ゴジラが今の巨人を担う若きスターと対峙(たいじ)した。巨人松井秀喜臨時コーチ(39)が宮崎キャンプの2日、全体練習後の特打で坂本勇人内野手(25)を相手に打撃投手を務めた。初日に続く“連投”で111球の熱投。後輩も柵越え15発で応えてくれた。坂本の高い打撃技術を認め、エールを送った。

 2人だけの濃密な時間だった。松井コーチと坂本。巨人で栄光を築いた男と、これからの巨人を担う男。打撃投手と打者という空間で初めて対峙した。豪華な対戦を知らせる場内アナウンスが球場内に流れると、ファンからどよめきが起きた。

 松井コーチはWBCの日本代表ユニホームをイメージさせる短パン、半袖姿で次々と投げ込んだ。

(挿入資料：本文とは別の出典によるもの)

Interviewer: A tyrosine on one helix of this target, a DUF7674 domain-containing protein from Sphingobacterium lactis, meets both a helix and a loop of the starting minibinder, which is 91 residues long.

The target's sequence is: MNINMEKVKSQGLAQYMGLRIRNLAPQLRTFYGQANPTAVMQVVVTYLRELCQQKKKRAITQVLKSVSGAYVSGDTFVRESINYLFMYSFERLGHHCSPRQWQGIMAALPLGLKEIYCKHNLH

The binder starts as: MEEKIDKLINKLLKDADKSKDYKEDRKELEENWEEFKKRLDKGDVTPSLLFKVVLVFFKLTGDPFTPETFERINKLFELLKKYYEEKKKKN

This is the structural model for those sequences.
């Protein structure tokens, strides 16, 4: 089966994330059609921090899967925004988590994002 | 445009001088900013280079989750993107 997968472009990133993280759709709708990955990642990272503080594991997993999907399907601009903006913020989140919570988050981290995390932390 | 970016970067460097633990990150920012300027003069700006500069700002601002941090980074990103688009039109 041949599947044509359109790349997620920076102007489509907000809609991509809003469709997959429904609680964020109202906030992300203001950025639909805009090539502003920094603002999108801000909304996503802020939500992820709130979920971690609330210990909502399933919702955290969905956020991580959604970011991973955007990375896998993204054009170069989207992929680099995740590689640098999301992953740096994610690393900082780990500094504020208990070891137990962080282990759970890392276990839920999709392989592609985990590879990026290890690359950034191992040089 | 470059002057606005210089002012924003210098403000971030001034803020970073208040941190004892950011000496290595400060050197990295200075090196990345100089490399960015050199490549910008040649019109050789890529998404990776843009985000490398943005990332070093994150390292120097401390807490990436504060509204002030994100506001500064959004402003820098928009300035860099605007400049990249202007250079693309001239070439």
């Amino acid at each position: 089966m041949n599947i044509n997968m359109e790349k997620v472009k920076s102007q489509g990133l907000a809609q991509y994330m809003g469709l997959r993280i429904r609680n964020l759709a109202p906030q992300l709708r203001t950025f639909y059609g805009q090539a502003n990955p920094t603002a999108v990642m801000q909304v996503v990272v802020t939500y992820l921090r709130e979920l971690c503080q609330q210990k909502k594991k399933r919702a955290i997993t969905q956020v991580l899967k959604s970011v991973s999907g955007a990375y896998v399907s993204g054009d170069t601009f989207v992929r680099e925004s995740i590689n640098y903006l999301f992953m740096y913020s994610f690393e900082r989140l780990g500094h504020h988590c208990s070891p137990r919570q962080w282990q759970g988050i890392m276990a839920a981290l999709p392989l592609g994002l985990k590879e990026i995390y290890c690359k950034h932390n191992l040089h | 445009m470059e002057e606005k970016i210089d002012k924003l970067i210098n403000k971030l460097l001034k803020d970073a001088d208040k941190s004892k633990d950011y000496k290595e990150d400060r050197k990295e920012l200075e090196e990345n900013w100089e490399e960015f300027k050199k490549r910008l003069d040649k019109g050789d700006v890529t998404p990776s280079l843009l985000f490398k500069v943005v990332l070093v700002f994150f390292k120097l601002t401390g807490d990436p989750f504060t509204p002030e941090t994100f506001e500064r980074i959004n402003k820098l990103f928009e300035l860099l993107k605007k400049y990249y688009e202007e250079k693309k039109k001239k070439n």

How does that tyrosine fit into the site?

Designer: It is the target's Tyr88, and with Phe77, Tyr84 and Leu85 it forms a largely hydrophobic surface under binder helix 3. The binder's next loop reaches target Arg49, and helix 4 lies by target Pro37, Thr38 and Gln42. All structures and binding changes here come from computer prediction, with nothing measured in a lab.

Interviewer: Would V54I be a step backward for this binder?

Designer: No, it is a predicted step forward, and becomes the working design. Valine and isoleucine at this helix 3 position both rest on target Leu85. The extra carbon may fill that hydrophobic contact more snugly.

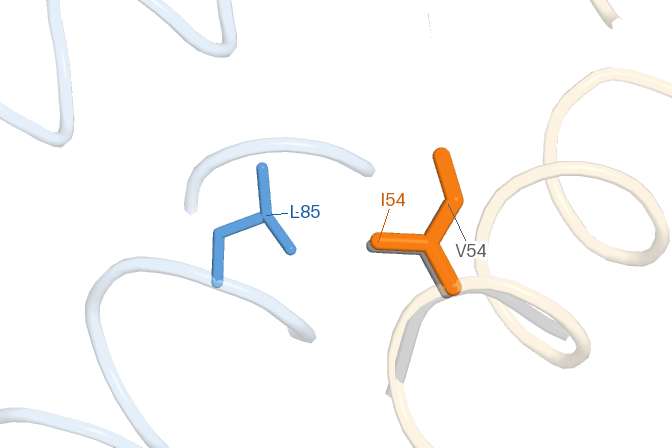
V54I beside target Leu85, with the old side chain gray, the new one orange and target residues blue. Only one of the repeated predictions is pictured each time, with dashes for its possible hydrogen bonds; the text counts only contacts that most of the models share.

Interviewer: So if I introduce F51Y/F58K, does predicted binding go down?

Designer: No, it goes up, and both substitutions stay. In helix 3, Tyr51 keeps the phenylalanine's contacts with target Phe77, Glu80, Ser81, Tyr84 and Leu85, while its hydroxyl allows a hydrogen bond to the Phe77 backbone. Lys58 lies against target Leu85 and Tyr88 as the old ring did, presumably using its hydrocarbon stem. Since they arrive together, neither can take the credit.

前日1日に亀井に95球を投げ込んだ影響からか、制球は少し荒れ気味。インハイにのけぞるような球を投げ「ゴメン!」という声がグラウンドに響いた。だが坂本も力のこもったスイングで応えた。内角をえぐられた次の球を左翼スタンドに力強く運んだ。最後の111球目もレフトへ15本目の放物線を描き、締めた。革手袋を外して握手してきた後輩の手を力強く握り返した。「いい感じで振っているよ」と言葉をかけた。

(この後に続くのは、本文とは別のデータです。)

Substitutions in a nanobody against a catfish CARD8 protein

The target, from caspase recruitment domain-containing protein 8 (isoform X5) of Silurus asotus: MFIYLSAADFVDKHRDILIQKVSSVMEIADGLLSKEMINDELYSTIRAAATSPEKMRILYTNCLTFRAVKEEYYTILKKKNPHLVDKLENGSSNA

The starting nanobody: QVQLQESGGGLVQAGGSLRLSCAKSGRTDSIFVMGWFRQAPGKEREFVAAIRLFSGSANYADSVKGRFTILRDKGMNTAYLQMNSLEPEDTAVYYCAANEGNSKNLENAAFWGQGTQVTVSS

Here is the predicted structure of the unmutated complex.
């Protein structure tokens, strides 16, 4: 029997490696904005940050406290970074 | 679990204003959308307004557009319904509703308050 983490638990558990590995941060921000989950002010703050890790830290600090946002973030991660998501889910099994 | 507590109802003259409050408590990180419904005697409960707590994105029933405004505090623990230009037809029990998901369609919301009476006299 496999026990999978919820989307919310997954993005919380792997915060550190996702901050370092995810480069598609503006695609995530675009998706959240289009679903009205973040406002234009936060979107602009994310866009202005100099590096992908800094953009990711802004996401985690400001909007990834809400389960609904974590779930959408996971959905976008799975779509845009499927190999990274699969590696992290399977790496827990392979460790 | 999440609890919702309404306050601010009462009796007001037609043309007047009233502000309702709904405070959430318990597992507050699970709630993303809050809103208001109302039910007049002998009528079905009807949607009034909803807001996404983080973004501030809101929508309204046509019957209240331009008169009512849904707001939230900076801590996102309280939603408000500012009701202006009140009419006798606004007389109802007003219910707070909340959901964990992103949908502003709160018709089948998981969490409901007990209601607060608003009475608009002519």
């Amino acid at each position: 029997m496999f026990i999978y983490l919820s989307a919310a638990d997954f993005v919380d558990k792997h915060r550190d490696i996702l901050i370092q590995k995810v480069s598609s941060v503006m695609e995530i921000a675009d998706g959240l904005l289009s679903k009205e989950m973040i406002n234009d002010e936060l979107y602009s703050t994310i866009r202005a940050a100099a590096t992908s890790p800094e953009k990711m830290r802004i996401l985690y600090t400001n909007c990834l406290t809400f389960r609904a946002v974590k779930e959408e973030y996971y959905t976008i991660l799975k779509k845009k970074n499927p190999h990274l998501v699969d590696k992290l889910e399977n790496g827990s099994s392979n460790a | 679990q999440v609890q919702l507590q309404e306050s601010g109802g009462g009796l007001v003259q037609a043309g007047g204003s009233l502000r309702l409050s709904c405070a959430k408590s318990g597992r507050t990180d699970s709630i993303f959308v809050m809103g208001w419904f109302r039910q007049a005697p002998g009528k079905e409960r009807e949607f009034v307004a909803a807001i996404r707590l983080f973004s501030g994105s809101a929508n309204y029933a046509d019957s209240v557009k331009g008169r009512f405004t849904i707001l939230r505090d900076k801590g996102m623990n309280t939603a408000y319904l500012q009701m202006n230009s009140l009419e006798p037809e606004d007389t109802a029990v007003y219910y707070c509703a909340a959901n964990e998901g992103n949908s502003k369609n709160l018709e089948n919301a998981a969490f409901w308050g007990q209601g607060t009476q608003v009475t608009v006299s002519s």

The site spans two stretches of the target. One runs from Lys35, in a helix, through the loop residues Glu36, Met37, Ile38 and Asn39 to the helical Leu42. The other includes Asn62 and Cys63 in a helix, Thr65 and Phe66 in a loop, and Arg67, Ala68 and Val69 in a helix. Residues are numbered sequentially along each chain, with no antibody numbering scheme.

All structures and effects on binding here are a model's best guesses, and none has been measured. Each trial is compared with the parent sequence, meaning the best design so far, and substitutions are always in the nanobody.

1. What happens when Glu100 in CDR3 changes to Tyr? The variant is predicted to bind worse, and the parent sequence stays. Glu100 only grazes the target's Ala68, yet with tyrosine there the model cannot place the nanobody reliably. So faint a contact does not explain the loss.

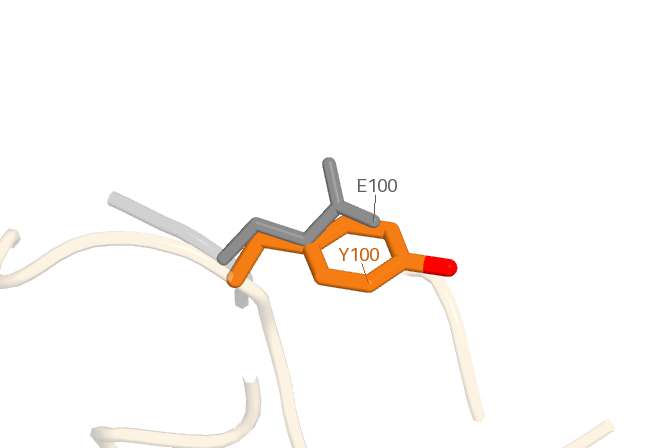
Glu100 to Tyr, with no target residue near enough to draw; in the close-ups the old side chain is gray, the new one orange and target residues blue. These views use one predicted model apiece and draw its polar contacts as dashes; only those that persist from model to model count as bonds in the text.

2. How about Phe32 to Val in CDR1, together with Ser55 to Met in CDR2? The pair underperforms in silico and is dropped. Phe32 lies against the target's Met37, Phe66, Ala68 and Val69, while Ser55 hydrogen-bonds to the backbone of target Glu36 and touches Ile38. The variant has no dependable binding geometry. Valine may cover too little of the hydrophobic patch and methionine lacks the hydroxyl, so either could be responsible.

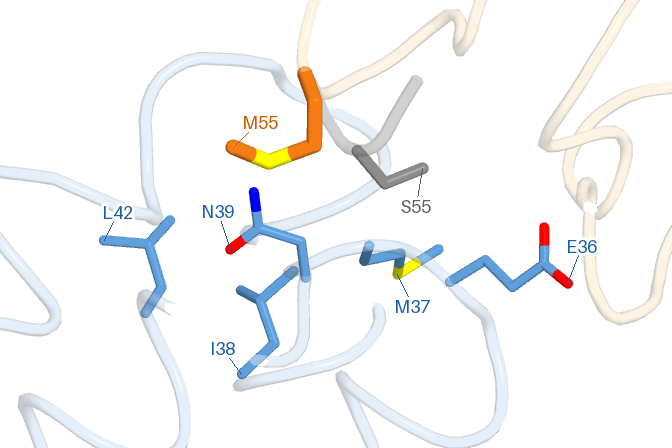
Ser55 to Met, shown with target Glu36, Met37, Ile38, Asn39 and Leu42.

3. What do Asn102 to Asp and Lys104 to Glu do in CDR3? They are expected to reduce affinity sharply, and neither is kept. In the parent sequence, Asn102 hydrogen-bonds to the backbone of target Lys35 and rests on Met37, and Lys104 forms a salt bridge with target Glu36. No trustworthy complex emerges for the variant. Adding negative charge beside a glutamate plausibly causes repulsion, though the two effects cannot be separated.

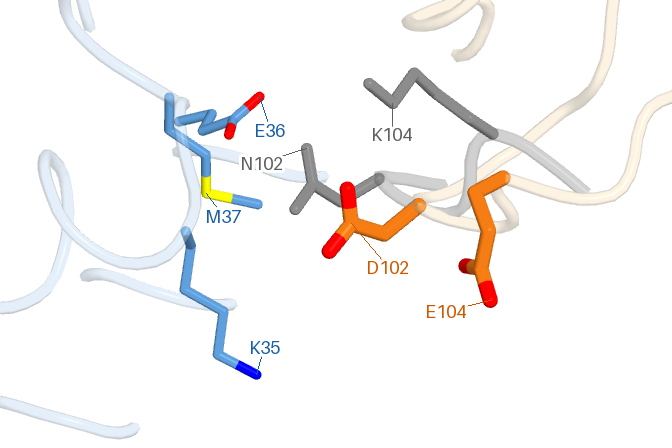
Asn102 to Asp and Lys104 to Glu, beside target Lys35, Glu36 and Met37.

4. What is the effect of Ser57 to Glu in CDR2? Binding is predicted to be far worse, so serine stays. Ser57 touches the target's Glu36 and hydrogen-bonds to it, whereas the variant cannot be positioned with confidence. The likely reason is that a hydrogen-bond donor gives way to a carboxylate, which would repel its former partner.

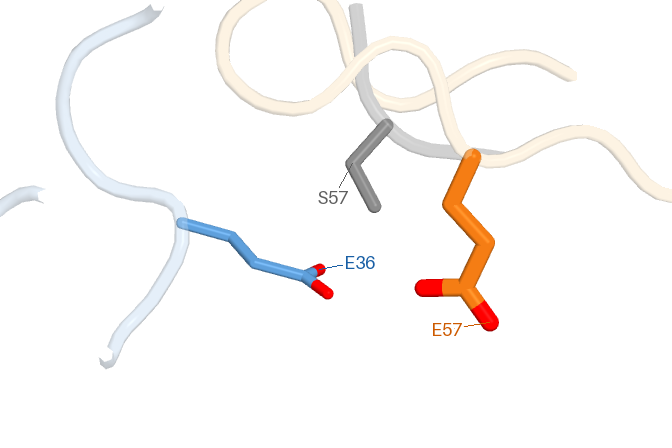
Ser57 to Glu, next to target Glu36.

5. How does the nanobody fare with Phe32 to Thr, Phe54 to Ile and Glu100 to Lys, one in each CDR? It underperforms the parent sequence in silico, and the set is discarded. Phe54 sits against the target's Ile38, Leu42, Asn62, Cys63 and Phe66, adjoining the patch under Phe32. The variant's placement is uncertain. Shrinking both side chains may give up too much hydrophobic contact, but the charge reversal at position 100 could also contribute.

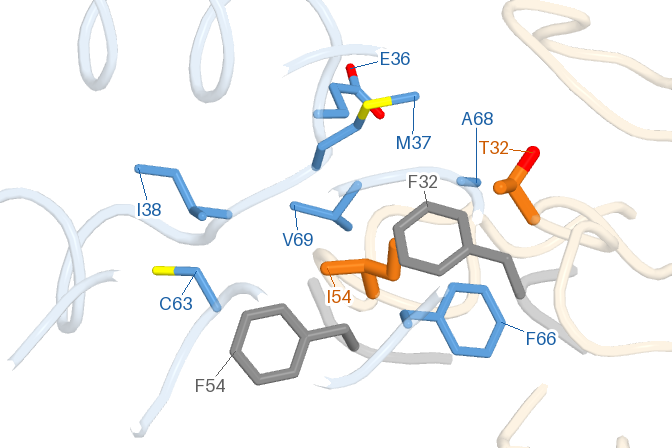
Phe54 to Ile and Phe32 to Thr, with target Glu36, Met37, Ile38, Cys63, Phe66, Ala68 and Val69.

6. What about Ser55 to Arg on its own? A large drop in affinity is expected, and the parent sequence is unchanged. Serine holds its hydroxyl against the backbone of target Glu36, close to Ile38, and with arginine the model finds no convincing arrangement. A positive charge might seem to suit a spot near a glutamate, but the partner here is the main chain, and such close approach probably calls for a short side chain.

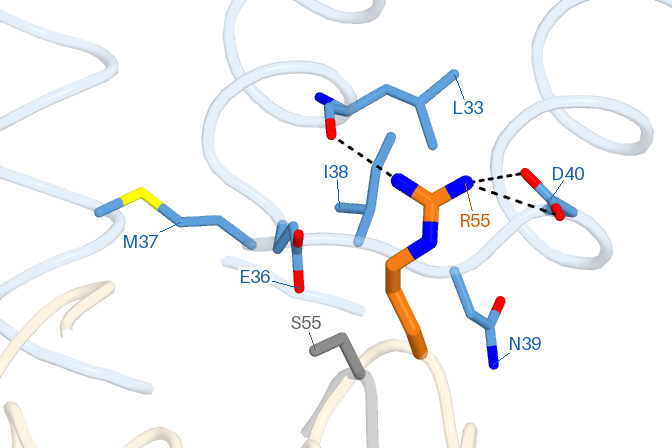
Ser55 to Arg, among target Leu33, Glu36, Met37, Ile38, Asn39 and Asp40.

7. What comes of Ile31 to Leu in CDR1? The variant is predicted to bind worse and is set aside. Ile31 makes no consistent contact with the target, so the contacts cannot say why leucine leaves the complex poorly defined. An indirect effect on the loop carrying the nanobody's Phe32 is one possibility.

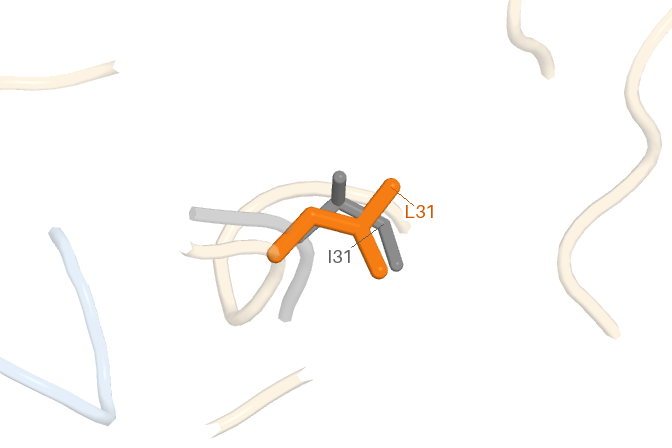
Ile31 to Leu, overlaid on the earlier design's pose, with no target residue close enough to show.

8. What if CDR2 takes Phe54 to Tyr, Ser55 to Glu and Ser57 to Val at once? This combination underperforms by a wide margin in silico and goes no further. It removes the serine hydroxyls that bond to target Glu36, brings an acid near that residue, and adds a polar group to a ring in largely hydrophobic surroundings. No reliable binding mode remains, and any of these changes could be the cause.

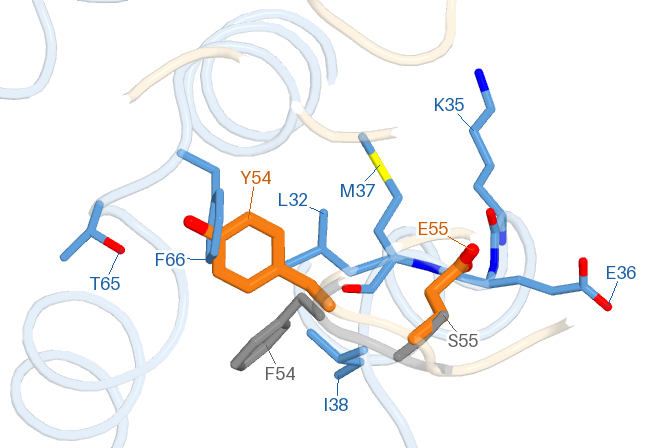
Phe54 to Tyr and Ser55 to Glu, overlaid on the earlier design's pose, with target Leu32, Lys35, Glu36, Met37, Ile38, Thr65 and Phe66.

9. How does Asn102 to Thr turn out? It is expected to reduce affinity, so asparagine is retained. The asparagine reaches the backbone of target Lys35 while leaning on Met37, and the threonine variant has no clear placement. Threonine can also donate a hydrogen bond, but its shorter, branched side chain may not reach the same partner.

 臨時コーチを務めるまで坂本の打撃はニュースなどの映像で見る程度だった。投手目線から感じた印象を口にした。「打撃練習だけじゃ分からない。でも少なくとも打撃練習では穴が見つからなかった。どこでも芯に当てていた。彼がどう思ったか分からないが、僕の目からはうまいなと思った」。球界屈指のインコース打ちの技術を持つ長所にも納得した。「うまいですね。パッとうまく腕を畳んで打っている」と認めた。

 2人の空間は原監督が演出した。キャンプ前、坂本は松井コーチが打撃投手を務めるプランに、緊張感もあり遠慮気味だった。だが指揮官はそれでも坂本を指名した。昨季、若き看板選手は大スランプに陥った。偉大な先輩が投げる白球を打ち返し、何かを感じてほしかった。「松井が投げてくれて、勇人が打った。(坂本の中に)新しいページが加わればいい。僕は(松井が)こういう人間、というのは持っているが、坂本には、また違った形での印象がある。でも共通するものは、(松井が)偉大な選手だということ。(特打が)いいものとして、残ると思います」と目を細めた。

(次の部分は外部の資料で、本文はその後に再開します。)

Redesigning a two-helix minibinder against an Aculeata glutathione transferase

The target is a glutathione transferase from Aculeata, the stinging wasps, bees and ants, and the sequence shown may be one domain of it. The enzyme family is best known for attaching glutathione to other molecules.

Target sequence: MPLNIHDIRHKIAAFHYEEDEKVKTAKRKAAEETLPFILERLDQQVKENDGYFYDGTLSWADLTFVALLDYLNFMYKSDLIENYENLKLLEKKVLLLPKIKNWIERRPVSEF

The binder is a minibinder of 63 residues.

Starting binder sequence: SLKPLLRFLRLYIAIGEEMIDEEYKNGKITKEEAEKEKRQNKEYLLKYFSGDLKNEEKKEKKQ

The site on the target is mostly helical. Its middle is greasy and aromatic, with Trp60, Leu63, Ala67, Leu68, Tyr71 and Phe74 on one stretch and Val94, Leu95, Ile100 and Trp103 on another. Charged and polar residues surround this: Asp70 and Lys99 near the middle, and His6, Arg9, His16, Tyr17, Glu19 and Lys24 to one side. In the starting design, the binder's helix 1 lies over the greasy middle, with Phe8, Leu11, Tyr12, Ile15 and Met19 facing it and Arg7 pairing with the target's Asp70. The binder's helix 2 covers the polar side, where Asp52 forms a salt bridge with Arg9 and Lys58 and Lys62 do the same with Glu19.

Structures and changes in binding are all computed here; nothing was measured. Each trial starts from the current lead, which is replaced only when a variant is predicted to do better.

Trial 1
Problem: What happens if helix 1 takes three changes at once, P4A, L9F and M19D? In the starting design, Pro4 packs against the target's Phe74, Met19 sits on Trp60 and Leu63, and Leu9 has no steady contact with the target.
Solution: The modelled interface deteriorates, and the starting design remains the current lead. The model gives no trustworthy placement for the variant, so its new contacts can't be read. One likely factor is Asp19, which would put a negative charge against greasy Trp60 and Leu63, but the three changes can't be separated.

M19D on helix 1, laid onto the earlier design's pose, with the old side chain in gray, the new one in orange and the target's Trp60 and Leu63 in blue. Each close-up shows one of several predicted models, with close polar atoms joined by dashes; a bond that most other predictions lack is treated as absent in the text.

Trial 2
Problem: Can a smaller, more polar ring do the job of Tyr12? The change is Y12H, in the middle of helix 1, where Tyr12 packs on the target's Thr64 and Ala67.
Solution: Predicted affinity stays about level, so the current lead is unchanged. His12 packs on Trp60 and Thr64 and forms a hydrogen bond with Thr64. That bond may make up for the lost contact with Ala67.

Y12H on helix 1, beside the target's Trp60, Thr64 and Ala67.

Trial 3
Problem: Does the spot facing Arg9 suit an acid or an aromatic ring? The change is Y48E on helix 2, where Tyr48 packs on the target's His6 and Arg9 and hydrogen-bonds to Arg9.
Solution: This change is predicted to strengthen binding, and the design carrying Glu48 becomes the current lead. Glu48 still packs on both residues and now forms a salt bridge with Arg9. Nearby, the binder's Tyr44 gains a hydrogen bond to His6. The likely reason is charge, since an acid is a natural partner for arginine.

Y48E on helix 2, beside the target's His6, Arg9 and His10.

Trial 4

 坂本も濃厚な時間を過ごし、感謝した。「投げてもらって、ありがたい気持ちでやらせてもらった。1球1球、いい打撃、いいスイングをしようと思ってやった。いい時間だった。シーズンでも、しっかりといいスイングができるようにしたい」と糧にすることを誓った。

 松井コーチにとっても有意義な時間だった。「もともと力のある選手。自分のプレーをすれば、自然とチームの力になる。僕は何も心配していない」。現在の巨人をけん引する後輩を頼もしく感じた。【広重竜太郎】

 ◆巨人で過去のスター道直接伝授

 巨人へFA移籍してきた大物に監督自らがノックを行い、打球で心を通じ合わせた。長嶋監督は、97年清原に「よぉし、いい元気だ」とげきを飛ばしながら55分間で268本、00年江藤には44分間で223本のノック。原監督は07年小笠原に「ヘイ、ガッツ」「男だ、男」と76本のノックを行い、終了後には「ボールに向かう姿勢が素晴らしい」と絶賛した。また、現役時代に守備でもスタンドを沸かせた長嶋監督は01年、3年目の二岡に「魅せる守備」を伝授。ファンを喜ばせる守備を意識させるのが狙いで約40分間、213本のノックを浴びせた。